According to the 6-3 decision issued on Thursday, federal prosecutors can no longer use the 1986 Computer Fraud and Abuse Act to charge people who misused databases to which they are otherwise entitled. The decision comes six months after justices expressed concern that the government’s broad interpretation of the law could put people in danger for doing something as simple as checking social media on their work computers, with Justice Neil Gorsuch saying prosecutors’ view risked “making a federal criminal of us all.”
The court’s three Trump appointees, who are also the court’s newest justices, joined the court’s three liberals in rejecting the Justice Department’s interpretation of the statute in an unusual lineup. The majority opinion, written by Justice Amy Coney Barrett, is largely devoted to a meticulous parsing of the language of the statue. She did, however, point out the dangers of the approach advocated by prosecutors. While insisting that the court made its decision solely on the basis of reading the statute and not considering its potential consequences, Barrett agreed with critics who said the broader interpretation would “criminalize everything from embellishing an online-dating profile to using a pseudonym on Facebook.”
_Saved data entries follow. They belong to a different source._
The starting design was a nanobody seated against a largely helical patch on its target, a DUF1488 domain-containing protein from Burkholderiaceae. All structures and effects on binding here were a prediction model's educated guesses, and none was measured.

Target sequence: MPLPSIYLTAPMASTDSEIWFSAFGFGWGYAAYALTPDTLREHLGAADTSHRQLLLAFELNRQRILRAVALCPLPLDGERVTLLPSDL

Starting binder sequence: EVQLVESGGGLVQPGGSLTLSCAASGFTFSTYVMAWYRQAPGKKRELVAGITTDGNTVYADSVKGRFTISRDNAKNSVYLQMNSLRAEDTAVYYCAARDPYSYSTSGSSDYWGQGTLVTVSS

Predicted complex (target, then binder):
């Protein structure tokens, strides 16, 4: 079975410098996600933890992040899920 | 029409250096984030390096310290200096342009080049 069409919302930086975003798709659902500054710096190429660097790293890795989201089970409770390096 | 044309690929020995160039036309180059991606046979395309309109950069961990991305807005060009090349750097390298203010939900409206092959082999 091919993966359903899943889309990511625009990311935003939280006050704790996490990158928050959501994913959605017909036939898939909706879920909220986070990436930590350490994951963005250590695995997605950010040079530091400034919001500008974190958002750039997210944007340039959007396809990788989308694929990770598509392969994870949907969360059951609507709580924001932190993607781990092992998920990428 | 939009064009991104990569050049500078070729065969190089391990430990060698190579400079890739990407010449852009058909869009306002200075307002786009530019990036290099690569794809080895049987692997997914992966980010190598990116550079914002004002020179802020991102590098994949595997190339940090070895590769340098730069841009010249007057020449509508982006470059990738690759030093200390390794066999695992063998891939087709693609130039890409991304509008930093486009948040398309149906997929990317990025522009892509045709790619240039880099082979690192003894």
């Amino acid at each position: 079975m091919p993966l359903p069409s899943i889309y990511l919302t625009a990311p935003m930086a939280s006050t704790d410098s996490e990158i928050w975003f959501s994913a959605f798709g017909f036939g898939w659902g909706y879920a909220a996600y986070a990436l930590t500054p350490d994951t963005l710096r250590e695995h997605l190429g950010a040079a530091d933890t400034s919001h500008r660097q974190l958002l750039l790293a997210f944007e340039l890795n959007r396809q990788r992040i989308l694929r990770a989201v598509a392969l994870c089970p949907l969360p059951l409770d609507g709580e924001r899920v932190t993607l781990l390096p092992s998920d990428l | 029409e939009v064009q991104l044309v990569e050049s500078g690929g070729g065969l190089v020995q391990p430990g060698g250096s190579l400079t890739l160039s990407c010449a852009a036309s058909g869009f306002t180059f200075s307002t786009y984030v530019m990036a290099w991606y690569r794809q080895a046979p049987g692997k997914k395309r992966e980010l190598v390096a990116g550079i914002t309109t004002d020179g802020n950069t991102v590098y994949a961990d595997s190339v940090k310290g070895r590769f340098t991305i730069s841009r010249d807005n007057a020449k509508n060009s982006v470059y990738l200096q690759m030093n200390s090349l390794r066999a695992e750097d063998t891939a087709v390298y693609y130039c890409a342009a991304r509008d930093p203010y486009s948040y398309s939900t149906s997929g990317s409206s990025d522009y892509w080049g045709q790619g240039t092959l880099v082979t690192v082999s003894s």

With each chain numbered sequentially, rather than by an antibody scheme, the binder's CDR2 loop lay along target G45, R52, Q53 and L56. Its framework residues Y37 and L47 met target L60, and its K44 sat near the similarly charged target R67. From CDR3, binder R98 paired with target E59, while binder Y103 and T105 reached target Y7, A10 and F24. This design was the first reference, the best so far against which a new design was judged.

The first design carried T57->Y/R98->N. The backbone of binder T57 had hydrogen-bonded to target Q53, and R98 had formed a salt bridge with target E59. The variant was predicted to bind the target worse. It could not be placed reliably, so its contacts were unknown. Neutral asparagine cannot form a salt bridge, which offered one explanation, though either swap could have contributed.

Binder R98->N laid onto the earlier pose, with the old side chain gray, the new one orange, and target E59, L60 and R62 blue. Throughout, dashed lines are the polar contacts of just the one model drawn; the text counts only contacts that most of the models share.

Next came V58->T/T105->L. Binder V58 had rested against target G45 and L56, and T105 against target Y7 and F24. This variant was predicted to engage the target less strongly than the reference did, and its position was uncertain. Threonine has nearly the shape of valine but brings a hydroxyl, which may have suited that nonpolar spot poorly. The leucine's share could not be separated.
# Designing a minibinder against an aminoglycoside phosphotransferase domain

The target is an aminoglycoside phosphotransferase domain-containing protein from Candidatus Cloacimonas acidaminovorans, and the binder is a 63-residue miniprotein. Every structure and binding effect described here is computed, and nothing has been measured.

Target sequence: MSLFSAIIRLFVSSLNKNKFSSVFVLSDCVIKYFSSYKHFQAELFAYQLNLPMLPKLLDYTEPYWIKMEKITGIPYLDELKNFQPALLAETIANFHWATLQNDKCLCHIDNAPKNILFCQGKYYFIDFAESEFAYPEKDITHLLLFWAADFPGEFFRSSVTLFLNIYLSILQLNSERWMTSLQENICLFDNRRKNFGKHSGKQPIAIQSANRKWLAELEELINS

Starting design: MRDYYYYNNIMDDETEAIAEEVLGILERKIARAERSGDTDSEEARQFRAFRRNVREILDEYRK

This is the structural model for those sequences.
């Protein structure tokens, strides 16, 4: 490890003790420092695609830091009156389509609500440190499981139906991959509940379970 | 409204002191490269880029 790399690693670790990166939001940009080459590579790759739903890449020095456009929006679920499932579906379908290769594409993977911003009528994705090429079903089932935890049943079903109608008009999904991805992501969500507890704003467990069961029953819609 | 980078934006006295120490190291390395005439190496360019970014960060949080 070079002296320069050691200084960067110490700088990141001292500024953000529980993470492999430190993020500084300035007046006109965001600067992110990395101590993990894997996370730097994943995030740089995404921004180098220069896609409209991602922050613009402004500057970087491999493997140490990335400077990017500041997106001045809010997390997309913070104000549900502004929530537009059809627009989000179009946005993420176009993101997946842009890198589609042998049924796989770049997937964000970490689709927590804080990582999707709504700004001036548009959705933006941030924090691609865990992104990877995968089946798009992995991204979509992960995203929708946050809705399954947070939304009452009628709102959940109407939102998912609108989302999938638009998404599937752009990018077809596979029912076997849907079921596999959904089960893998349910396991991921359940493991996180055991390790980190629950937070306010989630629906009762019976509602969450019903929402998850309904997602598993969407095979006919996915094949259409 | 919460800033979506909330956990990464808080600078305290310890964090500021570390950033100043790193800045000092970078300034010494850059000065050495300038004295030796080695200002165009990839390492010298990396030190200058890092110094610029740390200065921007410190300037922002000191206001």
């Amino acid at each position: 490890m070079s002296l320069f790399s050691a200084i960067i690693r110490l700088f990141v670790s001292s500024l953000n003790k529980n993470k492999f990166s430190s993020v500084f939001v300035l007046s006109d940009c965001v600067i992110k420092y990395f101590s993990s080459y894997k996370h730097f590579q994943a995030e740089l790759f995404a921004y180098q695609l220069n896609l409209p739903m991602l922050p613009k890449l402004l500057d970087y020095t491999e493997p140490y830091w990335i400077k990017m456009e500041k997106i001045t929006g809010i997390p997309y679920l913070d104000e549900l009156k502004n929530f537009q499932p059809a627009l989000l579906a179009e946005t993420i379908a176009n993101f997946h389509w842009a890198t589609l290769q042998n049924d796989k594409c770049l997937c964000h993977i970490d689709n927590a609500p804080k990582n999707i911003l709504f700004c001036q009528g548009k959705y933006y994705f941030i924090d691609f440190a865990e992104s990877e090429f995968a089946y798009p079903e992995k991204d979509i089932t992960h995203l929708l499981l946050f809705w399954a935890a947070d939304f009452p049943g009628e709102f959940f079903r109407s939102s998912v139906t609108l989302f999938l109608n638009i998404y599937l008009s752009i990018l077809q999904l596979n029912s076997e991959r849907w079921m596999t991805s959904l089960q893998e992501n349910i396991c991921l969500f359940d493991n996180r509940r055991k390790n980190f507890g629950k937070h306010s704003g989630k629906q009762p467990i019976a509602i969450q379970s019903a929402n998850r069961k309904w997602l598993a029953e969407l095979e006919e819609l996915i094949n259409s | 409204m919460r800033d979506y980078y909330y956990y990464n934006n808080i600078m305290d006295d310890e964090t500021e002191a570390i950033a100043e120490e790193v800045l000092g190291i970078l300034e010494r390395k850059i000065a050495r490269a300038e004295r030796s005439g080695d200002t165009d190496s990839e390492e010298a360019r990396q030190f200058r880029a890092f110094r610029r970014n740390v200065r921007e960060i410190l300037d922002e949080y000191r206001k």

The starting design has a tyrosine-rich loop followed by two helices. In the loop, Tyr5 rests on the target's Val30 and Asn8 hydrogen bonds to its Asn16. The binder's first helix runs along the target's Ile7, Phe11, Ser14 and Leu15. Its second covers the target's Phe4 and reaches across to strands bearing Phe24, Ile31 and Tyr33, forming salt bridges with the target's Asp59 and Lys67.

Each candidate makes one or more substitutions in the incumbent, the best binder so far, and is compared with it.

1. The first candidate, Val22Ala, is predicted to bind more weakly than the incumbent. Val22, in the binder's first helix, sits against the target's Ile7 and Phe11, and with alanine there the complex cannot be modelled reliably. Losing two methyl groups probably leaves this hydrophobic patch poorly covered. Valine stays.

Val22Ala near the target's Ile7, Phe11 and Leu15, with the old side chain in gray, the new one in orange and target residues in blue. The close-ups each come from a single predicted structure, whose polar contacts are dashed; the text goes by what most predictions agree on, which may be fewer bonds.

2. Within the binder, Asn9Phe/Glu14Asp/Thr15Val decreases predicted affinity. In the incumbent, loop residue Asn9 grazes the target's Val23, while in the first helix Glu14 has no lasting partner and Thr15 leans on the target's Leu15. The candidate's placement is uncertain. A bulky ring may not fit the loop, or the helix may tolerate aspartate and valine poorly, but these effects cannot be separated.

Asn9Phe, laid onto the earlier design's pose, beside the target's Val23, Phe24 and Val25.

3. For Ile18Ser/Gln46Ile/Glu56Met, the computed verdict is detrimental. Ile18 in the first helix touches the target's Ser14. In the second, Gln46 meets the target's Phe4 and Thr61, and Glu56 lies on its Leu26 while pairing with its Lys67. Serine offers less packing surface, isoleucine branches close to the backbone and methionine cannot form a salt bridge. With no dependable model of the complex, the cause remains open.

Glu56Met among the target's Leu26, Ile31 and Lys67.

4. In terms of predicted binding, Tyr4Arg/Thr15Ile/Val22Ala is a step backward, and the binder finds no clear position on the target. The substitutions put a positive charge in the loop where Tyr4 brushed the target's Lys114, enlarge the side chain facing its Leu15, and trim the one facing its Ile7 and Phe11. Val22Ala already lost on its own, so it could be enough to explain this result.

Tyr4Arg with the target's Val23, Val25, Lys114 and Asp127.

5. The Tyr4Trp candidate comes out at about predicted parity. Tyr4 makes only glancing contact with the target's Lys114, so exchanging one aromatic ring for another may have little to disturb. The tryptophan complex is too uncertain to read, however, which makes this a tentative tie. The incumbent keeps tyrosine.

In his dissent, Justice Clarence Thomas argued that the majority’s reading was contrived and incorrect. He also stated that there are many areas of law where permission to do something for one purpose does not imply permission to do it for another.
“For example, a valet may take possession of a person’s car to park it, but he cannot take it for a joyride,” Thomas wrote in an opinion joined by Chief Justice John Roberts and Justice Samuel Alito.
Thomas also pointed out that most violations of the law are misdemeanors, and he stated that the statute’s breadth is no reason to misinterpret it. “Much of the Federal Code criminalizes ordinary conduct,” he wrote. “It’s understandable to be concerned about so much conduct being criminalized, but that doesn’t give us the authority to change the law.” Previous legal controversies included a two-year prison sentence for a journalist who assisted hackers in defacing the Los Angeles Times website and, most infamously, a prosecution that resulted in the suicide of a prominent internet freedom activist who faced decades in prison for downloading millions of scientific journal articles.
Van Buren v. United States, the case decided on Thursday, involved a former police officer who was convicted of violating the CFAA for searching a license plate database in exchange for a bribe as part of an FBI sting operation.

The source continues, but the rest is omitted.